Rustin covered all this ground by train, bus, or hitchhiking. Impressive though his itinerary may be, it doesn’t begin to capture the impact he had on people everywhere he went. The editors of Fellowship called Rustin, with some justification, “FOR’s one-man nonviolent army.”[2] He captivated audiences with his oratory, transported them with his heartrending tenor singing voice, rejected discrimination anywhere he encountered it, and withstood violence with disarming stoicism and dignity. Once, according to the pacifist Bronson Clark, Rustin was traveling through Texas on a train carrying seven German POWs who were being taken to the dining car for an early meal. On the way a woman stood and slapped one of the Germans across the face. When Rustin asked the military policeman in charge if he could speak with the Germans he was told it was against regulations. “But there is no regulation saying I cannot sing to them,” Rustin persisted, and the MP admitted as much. “So Bayard sang, in German, Schubert’s ‘Serenade’ followed by ‘A Stranger in a Distant Land.’ ”[3]
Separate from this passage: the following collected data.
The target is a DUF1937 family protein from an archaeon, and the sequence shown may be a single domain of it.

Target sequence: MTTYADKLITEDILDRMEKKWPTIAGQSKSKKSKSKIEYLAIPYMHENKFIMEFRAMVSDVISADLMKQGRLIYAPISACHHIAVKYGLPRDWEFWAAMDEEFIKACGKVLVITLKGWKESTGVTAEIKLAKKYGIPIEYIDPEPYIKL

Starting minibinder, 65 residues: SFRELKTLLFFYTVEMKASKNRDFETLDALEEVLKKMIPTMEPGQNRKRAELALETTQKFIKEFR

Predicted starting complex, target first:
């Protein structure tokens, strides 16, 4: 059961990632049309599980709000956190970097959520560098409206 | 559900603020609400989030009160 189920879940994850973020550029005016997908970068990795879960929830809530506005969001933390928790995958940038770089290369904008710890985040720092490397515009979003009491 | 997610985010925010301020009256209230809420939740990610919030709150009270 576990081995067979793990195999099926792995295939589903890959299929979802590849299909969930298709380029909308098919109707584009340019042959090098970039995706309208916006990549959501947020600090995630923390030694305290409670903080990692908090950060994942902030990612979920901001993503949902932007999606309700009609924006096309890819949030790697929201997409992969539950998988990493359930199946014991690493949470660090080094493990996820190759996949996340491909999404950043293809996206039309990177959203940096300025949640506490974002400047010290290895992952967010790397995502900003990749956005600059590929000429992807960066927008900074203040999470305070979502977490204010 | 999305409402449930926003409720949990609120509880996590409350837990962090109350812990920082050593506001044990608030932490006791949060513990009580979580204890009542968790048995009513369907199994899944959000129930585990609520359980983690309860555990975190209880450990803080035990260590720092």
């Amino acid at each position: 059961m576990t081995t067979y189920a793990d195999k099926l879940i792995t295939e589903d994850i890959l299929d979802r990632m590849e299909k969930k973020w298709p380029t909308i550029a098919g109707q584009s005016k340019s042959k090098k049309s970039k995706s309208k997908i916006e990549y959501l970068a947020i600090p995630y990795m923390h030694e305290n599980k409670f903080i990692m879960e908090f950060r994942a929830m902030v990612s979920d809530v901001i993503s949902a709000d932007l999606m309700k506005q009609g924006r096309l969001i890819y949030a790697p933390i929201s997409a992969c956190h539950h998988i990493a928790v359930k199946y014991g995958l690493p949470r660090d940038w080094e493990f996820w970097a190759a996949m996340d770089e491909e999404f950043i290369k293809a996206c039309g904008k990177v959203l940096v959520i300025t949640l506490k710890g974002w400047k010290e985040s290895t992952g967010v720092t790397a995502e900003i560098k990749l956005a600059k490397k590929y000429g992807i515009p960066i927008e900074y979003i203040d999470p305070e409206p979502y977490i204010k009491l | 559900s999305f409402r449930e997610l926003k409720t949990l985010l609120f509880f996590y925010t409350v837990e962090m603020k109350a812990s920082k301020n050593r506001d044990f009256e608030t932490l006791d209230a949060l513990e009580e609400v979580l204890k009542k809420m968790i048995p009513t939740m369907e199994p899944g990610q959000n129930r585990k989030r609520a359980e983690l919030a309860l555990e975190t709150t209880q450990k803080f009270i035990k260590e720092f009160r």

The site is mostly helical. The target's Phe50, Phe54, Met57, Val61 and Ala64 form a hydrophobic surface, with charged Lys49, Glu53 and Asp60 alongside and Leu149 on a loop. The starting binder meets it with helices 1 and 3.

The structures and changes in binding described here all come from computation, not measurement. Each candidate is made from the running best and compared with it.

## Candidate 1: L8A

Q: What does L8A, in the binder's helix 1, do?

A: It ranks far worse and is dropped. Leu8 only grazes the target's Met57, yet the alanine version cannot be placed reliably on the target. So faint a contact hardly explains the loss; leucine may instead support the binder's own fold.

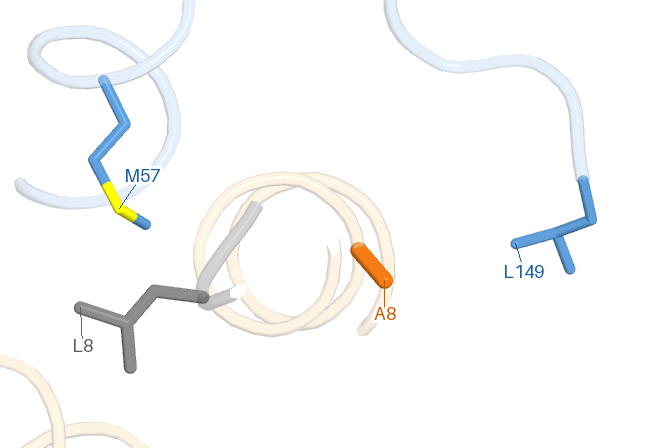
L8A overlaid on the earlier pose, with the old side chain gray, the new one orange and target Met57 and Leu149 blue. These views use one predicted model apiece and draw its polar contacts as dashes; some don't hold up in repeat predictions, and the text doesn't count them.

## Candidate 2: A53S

Carolyn Lindquist, an undergraduate at Ohio Wesleyan University, said she would “never forget that man and his nonviolent approach to solving problems,” adding that “he was one of the unsung heroes of my time.” Her black classmate Wallace Nelson was converted to pacifism by his encounter with Rustin. “I was always yelling and getting dragged out of public places when I protested against racial discrimination. It was Bayard Rustin who explained and demonstrated to me the demeanor you should adopt…simply insist on your dignity and your rights as a human being.” (As a draft resister, Nelson would spend time at a CPS camp and in prison, later becoming a tax resister and leading figure in CORE.) And a former student at the Oakwood School, a Friends institution in Poughkeepsie, New York, recalled Rustin giving a “marvelous speech” there about nonviolence. “He concluded by singing beautifully to us a program of black spirituals and Elizabethan songs.